El Consejo de Ministros del 31 de agosto de 2018 ha aprobado un Real Decreto de urgencia para aprobar la trasposición de la Directiva 2015/849 de prevención de blanqueo de capitales y financiación del terrorismo -la Cuarta Directiva-, cuya aprobación por parte de España estaba sometida a un periodo de ultimátum otorgado por la Comisión Europea.

Y es que el plazo para que los Estados miembros la traspusieran daba como fecha límite antes del 26 de junio de 2017 ya que la normativa se aprobó el 20 de mayo de 2015 y entró en vigor el 26 de junio de 2016.

Hasta el momento, España solo había traspuesto el texto de forma parcial, si bien quedaban elementos pendientes, por lo que Bruselas le envió a finales de julio un ultimátum de dos meses bajo la amenaza de llevar al Estado ante el Tribunal de Justicia de la Unión Europea (TJUE).

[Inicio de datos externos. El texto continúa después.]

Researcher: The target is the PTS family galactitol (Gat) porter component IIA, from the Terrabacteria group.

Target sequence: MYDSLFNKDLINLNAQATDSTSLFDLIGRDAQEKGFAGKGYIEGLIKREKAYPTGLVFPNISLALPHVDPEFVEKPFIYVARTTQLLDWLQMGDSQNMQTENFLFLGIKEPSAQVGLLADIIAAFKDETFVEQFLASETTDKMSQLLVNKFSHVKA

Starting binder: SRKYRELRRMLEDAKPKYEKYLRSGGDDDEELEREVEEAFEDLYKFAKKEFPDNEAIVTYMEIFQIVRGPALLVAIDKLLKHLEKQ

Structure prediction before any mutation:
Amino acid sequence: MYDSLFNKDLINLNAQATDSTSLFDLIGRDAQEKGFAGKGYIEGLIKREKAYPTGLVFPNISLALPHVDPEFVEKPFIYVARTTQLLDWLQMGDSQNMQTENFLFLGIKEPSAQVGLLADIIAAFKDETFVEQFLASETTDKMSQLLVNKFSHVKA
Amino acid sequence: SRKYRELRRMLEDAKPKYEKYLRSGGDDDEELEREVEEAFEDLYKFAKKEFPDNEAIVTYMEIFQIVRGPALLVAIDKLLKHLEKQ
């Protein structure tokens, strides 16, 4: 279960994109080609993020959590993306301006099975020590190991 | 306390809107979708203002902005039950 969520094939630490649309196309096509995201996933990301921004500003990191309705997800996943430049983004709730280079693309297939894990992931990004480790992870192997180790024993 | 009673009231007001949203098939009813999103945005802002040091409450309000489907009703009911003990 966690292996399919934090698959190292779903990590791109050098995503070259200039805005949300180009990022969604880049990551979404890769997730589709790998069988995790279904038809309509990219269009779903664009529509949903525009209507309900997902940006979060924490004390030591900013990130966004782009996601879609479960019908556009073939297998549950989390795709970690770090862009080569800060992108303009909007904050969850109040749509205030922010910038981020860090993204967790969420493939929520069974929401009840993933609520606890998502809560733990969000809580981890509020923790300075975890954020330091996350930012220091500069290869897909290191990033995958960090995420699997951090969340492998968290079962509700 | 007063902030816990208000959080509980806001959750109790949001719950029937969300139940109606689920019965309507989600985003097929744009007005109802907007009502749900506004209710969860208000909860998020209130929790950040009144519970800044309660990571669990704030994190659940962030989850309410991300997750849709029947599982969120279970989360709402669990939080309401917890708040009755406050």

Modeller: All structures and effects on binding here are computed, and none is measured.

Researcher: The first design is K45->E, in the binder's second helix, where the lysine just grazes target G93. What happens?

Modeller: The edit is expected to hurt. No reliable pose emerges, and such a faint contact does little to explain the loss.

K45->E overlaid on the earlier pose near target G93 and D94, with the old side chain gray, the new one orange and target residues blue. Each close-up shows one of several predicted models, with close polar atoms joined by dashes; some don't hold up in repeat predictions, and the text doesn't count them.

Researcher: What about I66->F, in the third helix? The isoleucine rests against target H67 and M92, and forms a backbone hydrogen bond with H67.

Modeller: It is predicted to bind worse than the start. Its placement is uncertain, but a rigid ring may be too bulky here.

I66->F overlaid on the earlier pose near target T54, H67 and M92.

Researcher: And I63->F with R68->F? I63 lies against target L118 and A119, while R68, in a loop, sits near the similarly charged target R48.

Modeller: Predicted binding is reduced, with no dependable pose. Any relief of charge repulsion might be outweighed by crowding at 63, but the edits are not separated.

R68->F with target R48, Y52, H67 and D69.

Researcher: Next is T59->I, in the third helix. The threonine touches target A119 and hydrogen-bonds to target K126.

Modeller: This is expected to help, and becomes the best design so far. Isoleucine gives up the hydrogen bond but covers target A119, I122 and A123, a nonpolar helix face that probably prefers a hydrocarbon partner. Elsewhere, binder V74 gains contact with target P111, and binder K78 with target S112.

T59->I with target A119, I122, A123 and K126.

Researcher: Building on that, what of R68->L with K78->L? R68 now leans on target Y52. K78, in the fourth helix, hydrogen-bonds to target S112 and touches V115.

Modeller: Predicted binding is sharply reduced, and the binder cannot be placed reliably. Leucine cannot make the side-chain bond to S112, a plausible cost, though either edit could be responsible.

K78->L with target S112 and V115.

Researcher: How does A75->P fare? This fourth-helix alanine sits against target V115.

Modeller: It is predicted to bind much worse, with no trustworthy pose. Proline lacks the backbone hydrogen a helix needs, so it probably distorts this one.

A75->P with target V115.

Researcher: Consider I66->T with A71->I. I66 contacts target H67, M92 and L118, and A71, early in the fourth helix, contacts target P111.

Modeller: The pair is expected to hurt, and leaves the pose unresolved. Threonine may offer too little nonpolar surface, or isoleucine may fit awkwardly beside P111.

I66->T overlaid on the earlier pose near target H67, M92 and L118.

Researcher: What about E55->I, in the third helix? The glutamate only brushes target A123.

Cuando ya está aprobada la Quinta Directiva, el nuevo Real Decreto modifica la Ley 10/2010 con el fin de incorporar las obligaciones adicionales en materia de licencia o registro de los prestadores de servicios a sociedades, al tiempo que se endurece el régimen de sanciones y el establecimiento de canales de denuncia.

La normativa nacional española así como las normas de la Unión Europea en esta materia encuentran en las 40 Recomendaciones del Grupo de Acción Financiera (GAFI) su fuente de inspiración primigenia y se habían abordado mediante modificaciones realizadas en años anteriores.

Novedades

  • Los sujetos obligados deberán incorporar la obligación de aplicar medidas de diligencia debida reforzadas respecto de aquellos países que la Comisión Europea ha determinado que tienen deficiencias estratégicas en sus sistemas de prevención
  • Dar una nueva regulación al régimen aplicable a las personas con responsabilidad pública, que se endurece en relación con las personas con responsabilidad pública domésticas, yendo más allá de lo exigido por las Recomendaciones de GAFI
  • Reducir de 15.000 a 10.000 euros el umbral en el que los comerciantes de bienes que utilizan el efectivo como medio de pago están obligados a cumplir con las obligaciones de prevención del blanqueo de capitales
  • Adaptar los límites sancionadores a los umbrales máximos establecidos por la normativa de la UE, incorporando además nuevas normas en materia de publicidad y nuevos tipos infractores
  • Establecer un sistema de comunicación o denuncia de infracciones tanto públicos como en el ámbito de los propios sujetos obligados que tenga naturaleza confidencial
  • Crear la obligación de registro de prestadores de servicios a sociedades y fideicomisos.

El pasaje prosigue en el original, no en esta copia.